A verbatim reproduction of the following listing is required; omit the pictures.

### EXERCISE INPUT
* * *

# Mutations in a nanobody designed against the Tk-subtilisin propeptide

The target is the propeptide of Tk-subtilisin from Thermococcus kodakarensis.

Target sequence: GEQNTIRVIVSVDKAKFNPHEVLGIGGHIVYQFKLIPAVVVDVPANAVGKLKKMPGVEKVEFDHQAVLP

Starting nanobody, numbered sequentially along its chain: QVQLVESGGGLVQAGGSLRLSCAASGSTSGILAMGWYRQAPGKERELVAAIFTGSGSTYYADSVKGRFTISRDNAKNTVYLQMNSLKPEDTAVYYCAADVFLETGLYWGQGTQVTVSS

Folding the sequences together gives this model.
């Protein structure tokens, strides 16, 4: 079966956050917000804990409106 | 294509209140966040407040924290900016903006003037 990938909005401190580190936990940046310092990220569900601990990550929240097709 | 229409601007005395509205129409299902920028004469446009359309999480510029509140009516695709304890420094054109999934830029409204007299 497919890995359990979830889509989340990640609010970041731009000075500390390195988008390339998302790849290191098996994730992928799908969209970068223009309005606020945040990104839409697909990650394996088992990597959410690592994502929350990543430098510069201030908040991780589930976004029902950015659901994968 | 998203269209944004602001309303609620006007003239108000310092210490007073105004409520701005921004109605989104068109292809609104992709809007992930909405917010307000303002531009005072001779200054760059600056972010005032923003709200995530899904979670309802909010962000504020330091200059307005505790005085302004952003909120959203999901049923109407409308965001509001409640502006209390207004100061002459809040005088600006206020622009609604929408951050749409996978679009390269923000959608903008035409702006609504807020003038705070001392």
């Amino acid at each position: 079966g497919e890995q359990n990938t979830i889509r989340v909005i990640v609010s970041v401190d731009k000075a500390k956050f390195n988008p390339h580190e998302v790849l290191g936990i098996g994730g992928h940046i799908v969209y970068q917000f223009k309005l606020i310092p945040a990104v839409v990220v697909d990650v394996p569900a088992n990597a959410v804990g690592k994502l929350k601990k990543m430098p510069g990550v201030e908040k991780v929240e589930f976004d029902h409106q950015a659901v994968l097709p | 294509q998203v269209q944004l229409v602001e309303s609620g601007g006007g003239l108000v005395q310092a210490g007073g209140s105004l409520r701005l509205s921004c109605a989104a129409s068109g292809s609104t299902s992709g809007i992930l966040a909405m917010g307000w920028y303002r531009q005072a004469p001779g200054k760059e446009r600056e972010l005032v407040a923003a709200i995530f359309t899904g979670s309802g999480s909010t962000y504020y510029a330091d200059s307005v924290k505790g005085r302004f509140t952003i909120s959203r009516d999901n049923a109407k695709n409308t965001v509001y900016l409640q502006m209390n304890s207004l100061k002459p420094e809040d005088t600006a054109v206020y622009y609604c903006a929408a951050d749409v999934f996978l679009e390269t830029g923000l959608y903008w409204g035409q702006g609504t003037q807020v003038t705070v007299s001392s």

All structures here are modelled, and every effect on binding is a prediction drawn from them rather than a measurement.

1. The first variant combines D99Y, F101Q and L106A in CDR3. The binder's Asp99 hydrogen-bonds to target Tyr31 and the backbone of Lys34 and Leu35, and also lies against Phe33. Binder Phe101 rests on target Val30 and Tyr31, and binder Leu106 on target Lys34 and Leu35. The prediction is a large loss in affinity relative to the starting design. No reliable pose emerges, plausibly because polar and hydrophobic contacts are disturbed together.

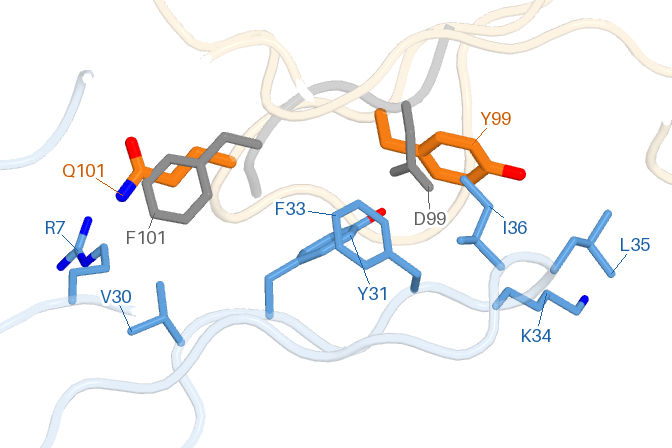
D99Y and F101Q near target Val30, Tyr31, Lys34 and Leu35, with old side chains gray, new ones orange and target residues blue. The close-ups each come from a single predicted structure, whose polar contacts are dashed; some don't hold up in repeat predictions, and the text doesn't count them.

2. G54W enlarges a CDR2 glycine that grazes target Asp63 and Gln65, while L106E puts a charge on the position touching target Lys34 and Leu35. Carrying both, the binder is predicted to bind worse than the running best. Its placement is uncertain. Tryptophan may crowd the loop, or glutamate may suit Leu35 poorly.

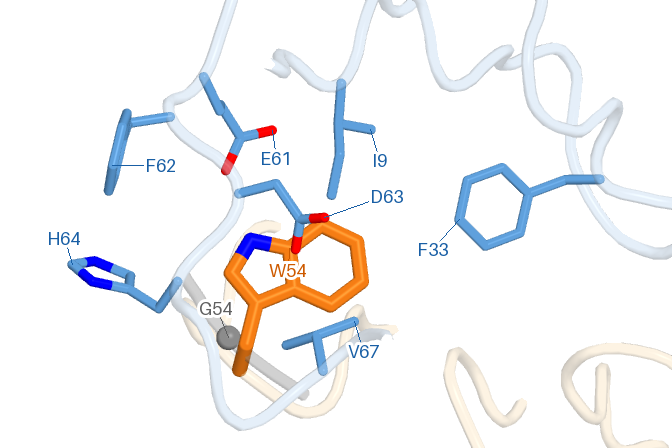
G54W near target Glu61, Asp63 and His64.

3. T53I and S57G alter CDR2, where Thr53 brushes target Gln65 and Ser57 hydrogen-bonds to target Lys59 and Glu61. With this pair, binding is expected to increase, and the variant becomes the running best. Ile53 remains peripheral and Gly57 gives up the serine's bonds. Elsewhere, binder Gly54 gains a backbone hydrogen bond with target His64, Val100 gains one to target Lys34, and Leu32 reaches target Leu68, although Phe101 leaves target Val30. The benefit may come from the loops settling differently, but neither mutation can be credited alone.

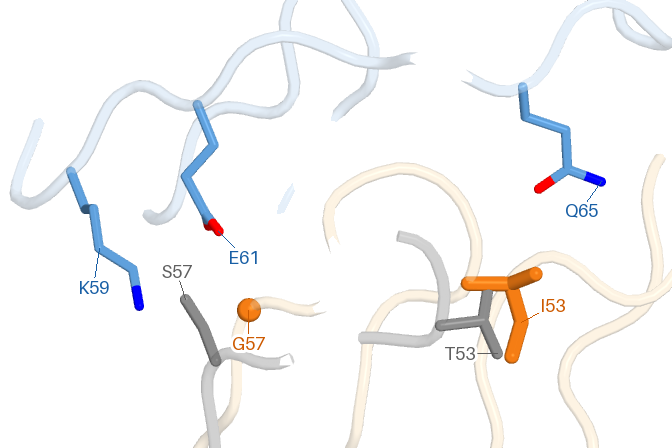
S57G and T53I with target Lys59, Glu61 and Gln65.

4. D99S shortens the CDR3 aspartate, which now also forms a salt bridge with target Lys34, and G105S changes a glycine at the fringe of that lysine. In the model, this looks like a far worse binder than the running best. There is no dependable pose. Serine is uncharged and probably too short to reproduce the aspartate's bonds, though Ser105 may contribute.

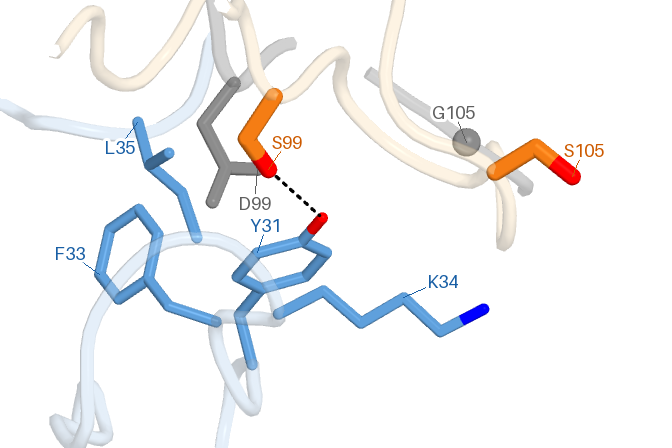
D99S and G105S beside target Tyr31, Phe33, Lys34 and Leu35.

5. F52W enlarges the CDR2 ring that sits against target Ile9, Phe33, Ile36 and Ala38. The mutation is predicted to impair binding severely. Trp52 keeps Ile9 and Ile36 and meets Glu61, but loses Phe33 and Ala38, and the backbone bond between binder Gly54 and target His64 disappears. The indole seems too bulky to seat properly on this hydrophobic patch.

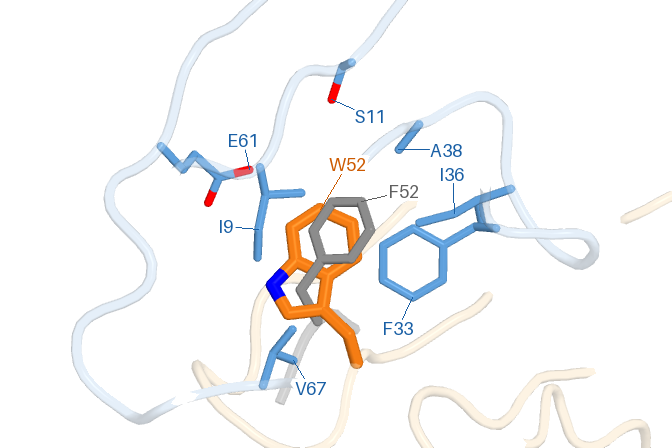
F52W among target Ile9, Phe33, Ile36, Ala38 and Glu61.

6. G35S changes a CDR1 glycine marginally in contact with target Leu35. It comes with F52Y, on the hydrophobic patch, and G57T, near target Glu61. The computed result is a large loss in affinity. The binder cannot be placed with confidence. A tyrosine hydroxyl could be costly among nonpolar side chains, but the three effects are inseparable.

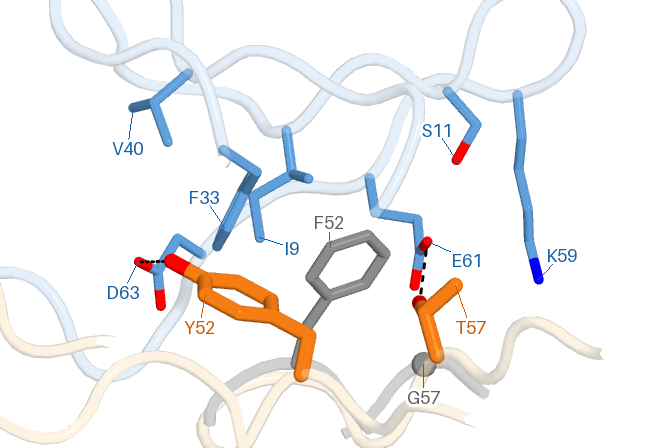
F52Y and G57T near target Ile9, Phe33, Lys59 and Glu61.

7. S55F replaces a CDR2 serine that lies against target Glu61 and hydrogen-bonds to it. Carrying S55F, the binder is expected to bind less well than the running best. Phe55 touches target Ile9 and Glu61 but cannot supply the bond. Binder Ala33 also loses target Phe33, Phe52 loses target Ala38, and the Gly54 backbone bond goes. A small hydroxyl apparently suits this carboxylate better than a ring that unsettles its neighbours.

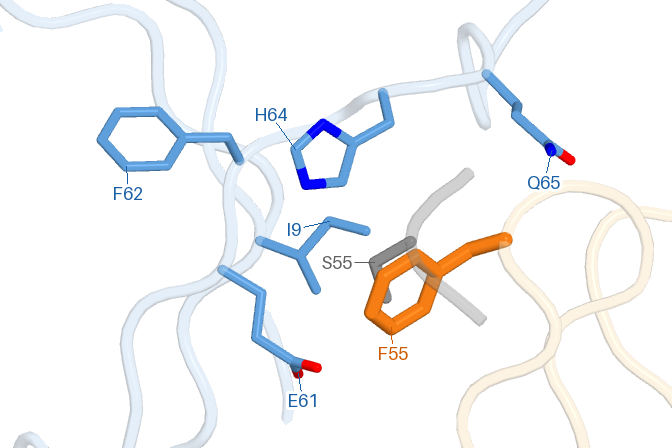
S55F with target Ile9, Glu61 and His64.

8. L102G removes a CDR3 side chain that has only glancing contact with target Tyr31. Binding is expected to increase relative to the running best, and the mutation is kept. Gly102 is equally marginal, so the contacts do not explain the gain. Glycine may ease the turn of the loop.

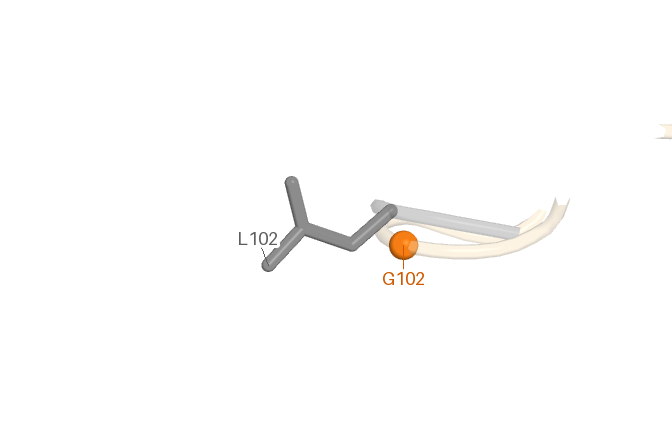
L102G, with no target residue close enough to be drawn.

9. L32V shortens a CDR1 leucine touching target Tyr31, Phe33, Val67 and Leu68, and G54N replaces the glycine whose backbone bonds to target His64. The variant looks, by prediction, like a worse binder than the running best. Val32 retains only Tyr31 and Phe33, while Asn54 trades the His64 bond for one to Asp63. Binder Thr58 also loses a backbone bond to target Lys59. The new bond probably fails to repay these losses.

* * *

### OUTPUT FOR THIS EXERCISE
# Mutations in a nanobody designed against the Tk-subtilisin propeptide

The target is the propeptide of Tk-subtilisin from Thermococcus kodakarensis.

Target sequence: GEQNTIRVIVSVDKAKFNPHEVLGIGGHIVYQFKLIPAVVVDVPANAVGKLKKMPGVEKVEFDHQAVLP

Starting nanobody, numbered sequentially along its chain: QVQLVESGGGLVQAGGSLRLSCAASGSTSGILAMGWYRQAPGKERELVAAIFTGSGSTYYADSVKGRFTISRDNAKNTVYLQMNSLKPEDTAVYYCAADVFLETGLYWGQGTQVTVSS

Folding the sequences together gives this model.
């Protein structure tokens, strides 16, 4: 079966956050917000804990409106 | 294509209140966040407040924290900016903006003037 990938909005401190580190936990940046310092990220569900601990990550929240097709 | 229409601007005395509205129409299902920028004469446009359309999480510029509140009516695709304890420094054109999934830029409204007299 497919890995359990979830889509989340990640609010970041731009000075500390390195988008390339998302790849290191098996994730992928799908969209970068223009309005606020945040990104839409697909990650394996088992990597959410690592994502929350990543430098510069201030908040991780589930976004029902950015659901994968 | 998203269209944004602001309303609620006007003239108000310092210490007073105004409520701005921004109605989104068109292809609104992709809007992930909405917010307000303002531009005072001779200054760059600056972010005032923003709200995530899904979670309802909010962000504020330091200059307005505790005085302004952003909120959203999901049923109407409308965001509001409640502006209390207004100061002459809040005088600006206020622009609604929408951050749409996978679009390269923000959608903008035409702006609504807020003038705070001392």
């Amino acid at each position: 079966g497919e890995q359990n990938t979830i889509r989340v909005i990640v609010s970041v401190d731009k000075a500390k956050f390195n988008p390339h580190e998302v790849l290191g936990i098996g994730g992928h940046i799908v969209y970068q917000f223009k309005l606020i310092p945040a990104v839409v990220v697909d990650v394996p569900a088992n990597a959410v804990g690592k994502l929350k601990k990543m430098p510069g990550v201030e908040k991780v929240e589930f976004d029902h409106q950015a659901v994968l097709p | 294509q998203v269209q944004l229409v602001e309303s609620g601007g006007g003239l108000v005395q310092a210490g007073g209140s105004l409520r701005l509205s921004c109605a989104a129409s068109g292809s609104t299902s992709g809007i992930l966040a909405m917010g307000w920028y303002r531009q005072a004469p001779g200054k760059e446009r600056e972010l005032v407040a923003a709200i995530f359309t899904g979670s309802g999480s909010t962000y504020y510029a330091d200059s307005v924290k505790g005085r302004f509140t952003i909120s959203r009516d999901n049923a109407k695709n409308t965001v509001y900016l409640q502006m209390n304890s207004l100061k002459p420094e809040d005088t600006a054109v206020y622009y609604c903006a929408a951050d749409v999934f996978l679009e390269t830029g923000l959608y903008w409204g035409q702006g609504t003037q807020v003038t705070v007299s001392s």

All structures here are modelled, and every effect on binding is a prediction drawn from them rather than a measurement.

1. The first variant combines D99Y, F101Q and L106A in CDR3. The binder's Asp99 hydrogen-bonds to target Tyr31 and the backbone of Lys34 and Leu35, and also lies against Phe33. Binder Phe101 rests on target Val30 and Tyr31, and binder Leu106 on target Lys34 and Leu35. The prediction is a large loss in affinity relative to the starting design. No reliable pose emerges, plausibly because polar and hydrophobic contacts are disturbed together.

D99Y and F101Q near target Val30, Tyr31, Lys34 and Leu35, with old side chains gray, new ones orange and target residues blue. The close-ups each come from a single predicted structure, whose polar contacts are dashed; some don't hold up in repeat predictions, and the text doesn't count them.

2. G54W enlarges a CDR2 glycine that grazes target Asp63 and Gln65, while L106E puts a charge on the position touching target Lys34 and Leu35. Carrying both, the binder is predicted to bind worse than the running best. Its placement is uncertain. Tryptophan may crowd the loop, or glutamate may suit Leu35 poorly.

G54W near target Glu61, Asp63 and His64.

3. T53I and S57G alter CDR2, where Thr53 brushes target Gln65 and Ser57 hydrogen-bonds to target Lys59 and Glu61. With this pair, binding is expected to increase, and the variant becomes the running best. Ile53 remains peripheral and Gly57 gives up the serine's bonds. Elsewhere, binder Gly54 gains a backbone hydrogen bond with target His64, Val100 gains one to target Lys34, and Leu32 reaches target Leu68, although Phe101 leaves target Val30. The benefit may come from the loops settling differently, but neither mutation can be credited alone.

S57G and T53I with target Lys59, Glu61 and Gln65.

4. D99S shortens the CDR3 aspartate, which now also forms a salt bridge with target Lys34, and G105S changes a glycine at the fringe of that lysine. In the model, this looks like a far worse binder than the running best. There is no dependable pose. Serine is uncharged and probably too short to reproduce the aspartate's bonds, though Ser105 may contribute.

D99S and G105S beside target Tyr31, Phe33, Lys34 and Leu35.

5. F52W enlarges the CDR2 ring that sits against target Ile9, Phe33, Ile36 and Ala38. The mutation is predicted to impair binding severely. Trp52 keeps Ile9 and Ile36 and meets Glu61, but loses Phe33 and Ala38, and the backbone bond between binder Gly54 and target His64 disappears. The indole seems too bulky to seat properly on this hydrophobic patch.

F52W among target Ile9, Phe33, Ile36, Ala38 and Glu61.

6. G35S changes a CDR1 glycine marginally in contact with target Leu35. It comes with F52Y, on the hydrophobic patch, and G57T, near target Glu61. The computed result is a large loss in affinity. The binder cannot be placed with confidence. A tyrosine hydroxyl could be costly among nonpolar side chains, but the three effects are inseparable.

F52Y and G57T near target Ile9, Phe33, Lys59 and Glu61.

7. S55F replaces a CDR2 serine that lies against target Glu61 and hydrogen-bonds to it. Carrying S55F, the binder is expected to bind less well than the running best. Phe55 touches target Ile9 and Glu61 but cannot supply the bond. Binder Ala33 also loses target Phe33, Phe52 loses target Ala38, and the Gly54 backbone bond goes. A small hydroxyl apparently suits this carboxylate better than a ring that unsettles its neighbours.

S55F with target Ile9, Glu61 and His64.

8. L102G removes a CDR3 side chain that has only glancing contact with target Tyr31. Binding is expected to increase relative to the running best, and the mutation is kept. Gly102 is equally marginal, so the contacts do not explain the gain. Glycine may ease the turn of the loop.

L102G, with no target residue close enough to be drawn.

9. L32V shortens a CDR1 leucine touching target Tyr31, Phe33, Val67 and Leu68, and G54N replaces the glycine whose backbone bonds to target His64. The variant looks, by prediction, like a worse binder than the running best. Val32 retains only Tyr31 and Phe33, while Asn54 trades the His64 bond for one to Asp63. Binder Thr58 also loses a backbone bond to target Lys59. The new bond probably fails to repay these losses.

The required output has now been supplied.